The International Atomic Energy Agency (IAEA) is expected to report on Friday that Iran has fulfilled its commitments under July’s nuclear accord with world powers, Iran’s Deputy Foreign Minister Abbas Araghchi said.

That would enable a joint announcement by Sunday, implementing the deal and lifting sanctions, he said.

Iran’s foreign ministry on Tuesday sent its director of political and international affairs, Hamid Baeedinejad, to Vienna, where the IAEA is based.

The end to nuclear-related sanctions will mean that the Iranian economy is open for funds to flood in, with Iran set to get immediate access to as much as $50bn of cash frozen in overseas accounts, according to US Treasury estimates. Crude exports are expected to rise by half-a-million barrels a day within weeks.

While Iran says it will need $100bn to rebuild its energy industry and another $29bn for mining and steel, foreign investors are expected to return only gradually as they wait to make sure the nuclear deal holds.

Diplomats left escape clauses if the accord is violated. Should the deal fail, sanctions could be reimposed just as Iran’s nuclear work could return to unchecked development.

“Iran has granted the IAEA unprecedented access to make sure it is doing all the things it said it would do in this deal,” UK Prime Minister David Cameron said in Parliament in London on Wednesday.

“We should enter into it with a very heavy heart, a very clear eye and a very hard head in making sure this country does everything it said it would.”

Friday would be the earliest date that IAEA inspectors could verify Iran had removed nuclear equipment and material from atomic sites, two diplomats with direct knowledge of the process said on Wednesday. The IAEA media office declined to comment.

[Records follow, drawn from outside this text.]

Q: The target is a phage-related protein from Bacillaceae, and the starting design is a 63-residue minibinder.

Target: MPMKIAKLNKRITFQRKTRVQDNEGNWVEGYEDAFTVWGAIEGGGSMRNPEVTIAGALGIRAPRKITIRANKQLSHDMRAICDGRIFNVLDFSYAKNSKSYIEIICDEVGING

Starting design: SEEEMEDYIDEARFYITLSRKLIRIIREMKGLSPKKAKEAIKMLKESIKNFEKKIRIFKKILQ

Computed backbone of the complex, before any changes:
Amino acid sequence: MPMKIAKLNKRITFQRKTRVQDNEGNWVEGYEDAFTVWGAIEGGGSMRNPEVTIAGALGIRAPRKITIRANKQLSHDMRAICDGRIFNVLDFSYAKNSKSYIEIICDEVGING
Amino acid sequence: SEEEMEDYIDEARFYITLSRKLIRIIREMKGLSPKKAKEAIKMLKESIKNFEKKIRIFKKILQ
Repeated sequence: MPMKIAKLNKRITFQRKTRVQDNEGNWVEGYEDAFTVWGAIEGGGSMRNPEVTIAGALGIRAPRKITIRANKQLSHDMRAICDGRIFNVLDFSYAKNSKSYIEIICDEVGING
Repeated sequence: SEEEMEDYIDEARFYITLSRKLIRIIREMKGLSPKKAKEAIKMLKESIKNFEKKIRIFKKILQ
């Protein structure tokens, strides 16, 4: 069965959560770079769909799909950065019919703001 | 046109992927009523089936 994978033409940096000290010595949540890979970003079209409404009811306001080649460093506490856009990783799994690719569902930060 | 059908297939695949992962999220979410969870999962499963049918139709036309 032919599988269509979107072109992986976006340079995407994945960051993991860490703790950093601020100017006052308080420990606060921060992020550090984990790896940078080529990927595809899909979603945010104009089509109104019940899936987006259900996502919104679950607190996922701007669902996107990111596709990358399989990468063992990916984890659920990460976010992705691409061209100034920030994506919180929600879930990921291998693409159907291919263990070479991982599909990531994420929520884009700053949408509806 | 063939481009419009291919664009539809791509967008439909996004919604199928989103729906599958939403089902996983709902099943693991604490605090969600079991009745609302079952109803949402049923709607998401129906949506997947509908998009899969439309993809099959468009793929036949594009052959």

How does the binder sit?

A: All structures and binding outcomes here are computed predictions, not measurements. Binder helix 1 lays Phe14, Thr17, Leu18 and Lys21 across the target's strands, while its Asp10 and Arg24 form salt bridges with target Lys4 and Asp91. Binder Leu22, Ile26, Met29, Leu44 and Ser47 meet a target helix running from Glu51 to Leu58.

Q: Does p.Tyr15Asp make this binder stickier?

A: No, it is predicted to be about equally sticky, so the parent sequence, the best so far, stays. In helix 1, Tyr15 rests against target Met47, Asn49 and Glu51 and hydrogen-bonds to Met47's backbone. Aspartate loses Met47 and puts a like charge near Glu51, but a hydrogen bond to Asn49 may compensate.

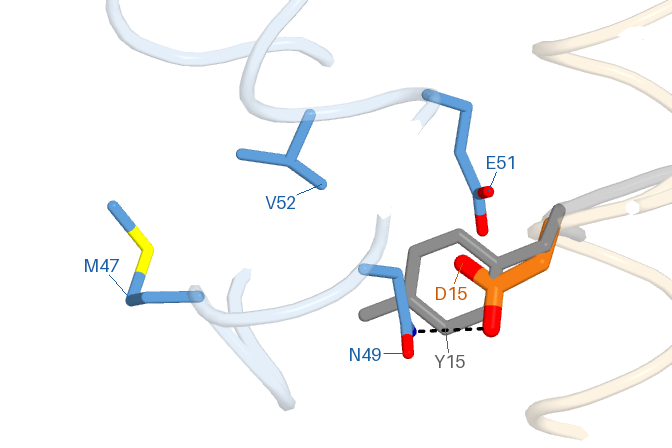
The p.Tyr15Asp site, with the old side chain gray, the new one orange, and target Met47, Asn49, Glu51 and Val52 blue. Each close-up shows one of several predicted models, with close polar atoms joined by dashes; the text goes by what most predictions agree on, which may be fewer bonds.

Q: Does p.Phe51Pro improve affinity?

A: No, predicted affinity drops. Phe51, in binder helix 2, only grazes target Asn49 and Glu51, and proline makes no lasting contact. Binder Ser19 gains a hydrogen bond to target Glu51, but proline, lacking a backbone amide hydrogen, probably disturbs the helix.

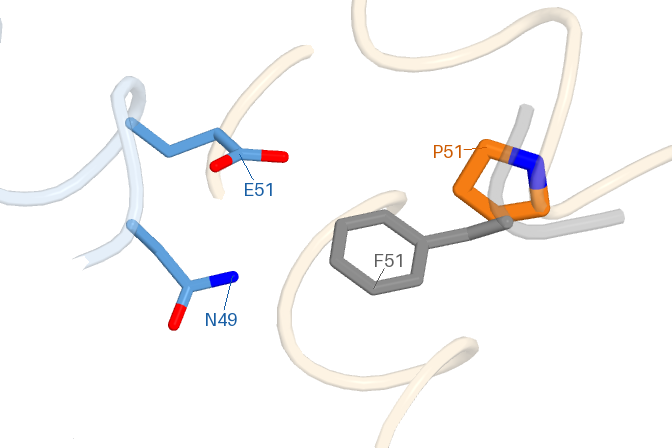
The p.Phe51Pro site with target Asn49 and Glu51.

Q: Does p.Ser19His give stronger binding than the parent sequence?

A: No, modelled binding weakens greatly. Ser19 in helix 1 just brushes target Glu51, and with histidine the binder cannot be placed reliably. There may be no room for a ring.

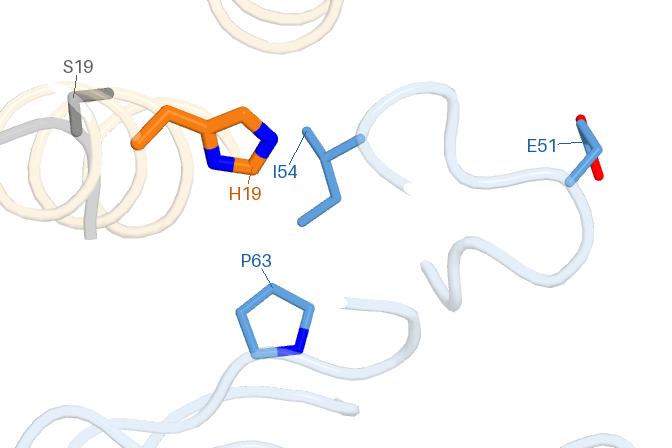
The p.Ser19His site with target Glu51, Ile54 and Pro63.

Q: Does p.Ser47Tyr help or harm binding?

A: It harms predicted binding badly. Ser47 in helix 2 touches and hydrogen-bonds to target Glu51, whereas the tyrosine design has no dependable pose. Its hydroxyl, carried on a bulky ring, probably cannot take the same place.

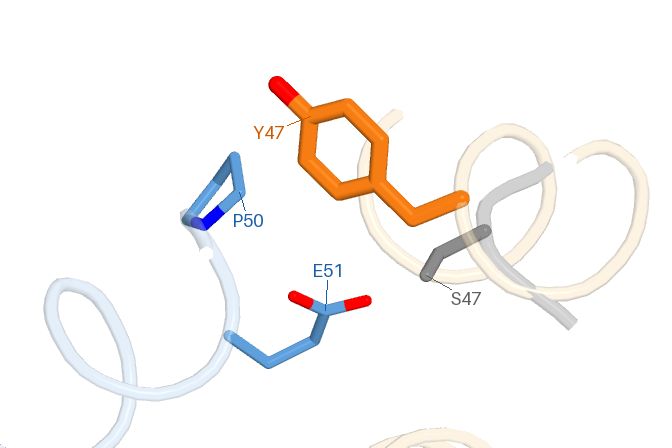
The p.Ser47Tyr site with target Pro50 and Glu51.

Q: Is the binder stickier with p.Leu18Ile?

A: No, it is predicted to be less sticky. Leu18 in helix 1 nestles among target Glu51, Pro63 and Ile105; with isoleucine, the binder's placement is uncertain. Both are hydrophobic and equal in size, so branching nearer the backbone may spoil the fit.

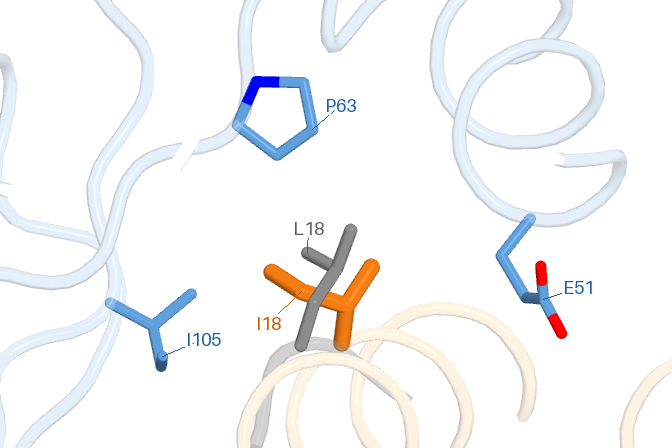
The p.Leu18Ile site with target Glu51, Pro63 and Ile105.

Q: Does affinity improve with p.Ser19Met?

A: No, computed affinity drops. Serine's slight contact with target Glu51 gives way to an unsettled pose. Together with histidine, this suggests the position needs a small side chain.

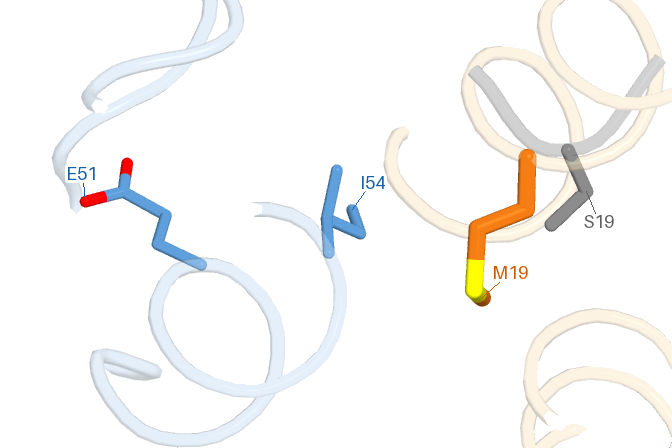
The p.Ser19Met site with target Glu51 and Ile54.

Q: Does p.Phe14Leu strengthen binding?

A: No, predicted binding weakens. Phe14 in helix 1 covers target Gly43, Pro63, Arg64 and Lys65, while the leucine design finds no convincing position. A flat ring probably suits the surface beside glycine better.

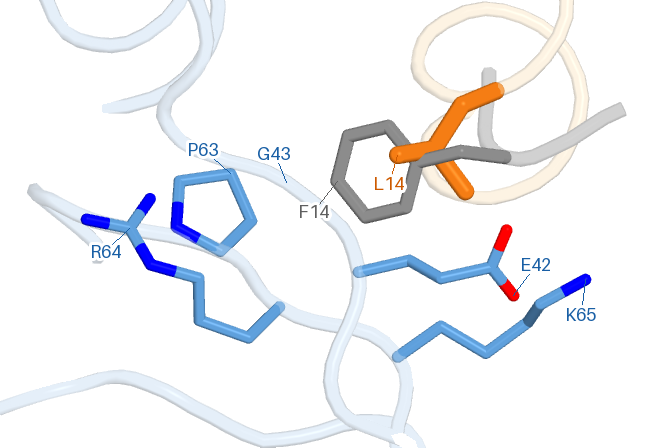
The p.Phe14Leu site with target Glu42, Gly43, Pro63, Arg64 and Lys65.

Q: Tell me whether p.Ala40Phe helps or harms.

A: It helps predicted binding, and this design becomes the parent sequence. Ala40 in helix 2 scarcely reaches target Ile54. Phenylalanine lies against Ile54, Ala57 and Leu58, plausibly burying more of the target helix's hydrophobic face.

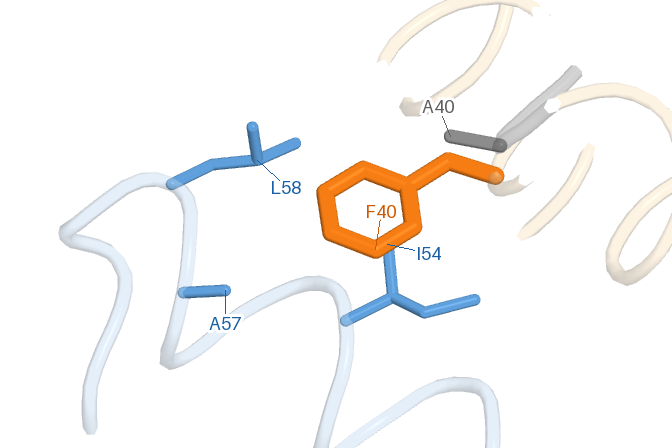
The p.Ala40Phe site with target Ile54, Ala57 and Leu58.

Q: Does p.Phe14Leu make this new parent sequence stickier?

The comments about the deal’s implementation came only hours after 10 US sailors were released by Iranian authorities after their boats drifted into Iran’s territorial waters.

Even as US President Barack Obama on Tuesday night praised the nuclear deal for averting a war with Iran, the Persian Gulf incident underscores lingering tensions in the relationship.

“The Americans cannot have trade relations with us, and so be it,” Mr Araghchi said, adding that Iran understood that non-nuclear sanctions targeting terrorism and ballistic-missile programmes would remain in place.

“Iran and US relations will stay where they are — the intention of this deal hasn’t been about trust-building.”

It was precisely because of that lack of trust that talks to reach a deal took more than two years. In the end, Iran agreed to eliminate virtually all of its enriched uranium and reduce its nuclear capacity considerably. In exchange, it will receive sweeping sanctions relief that reconnects its banks to the international financial system.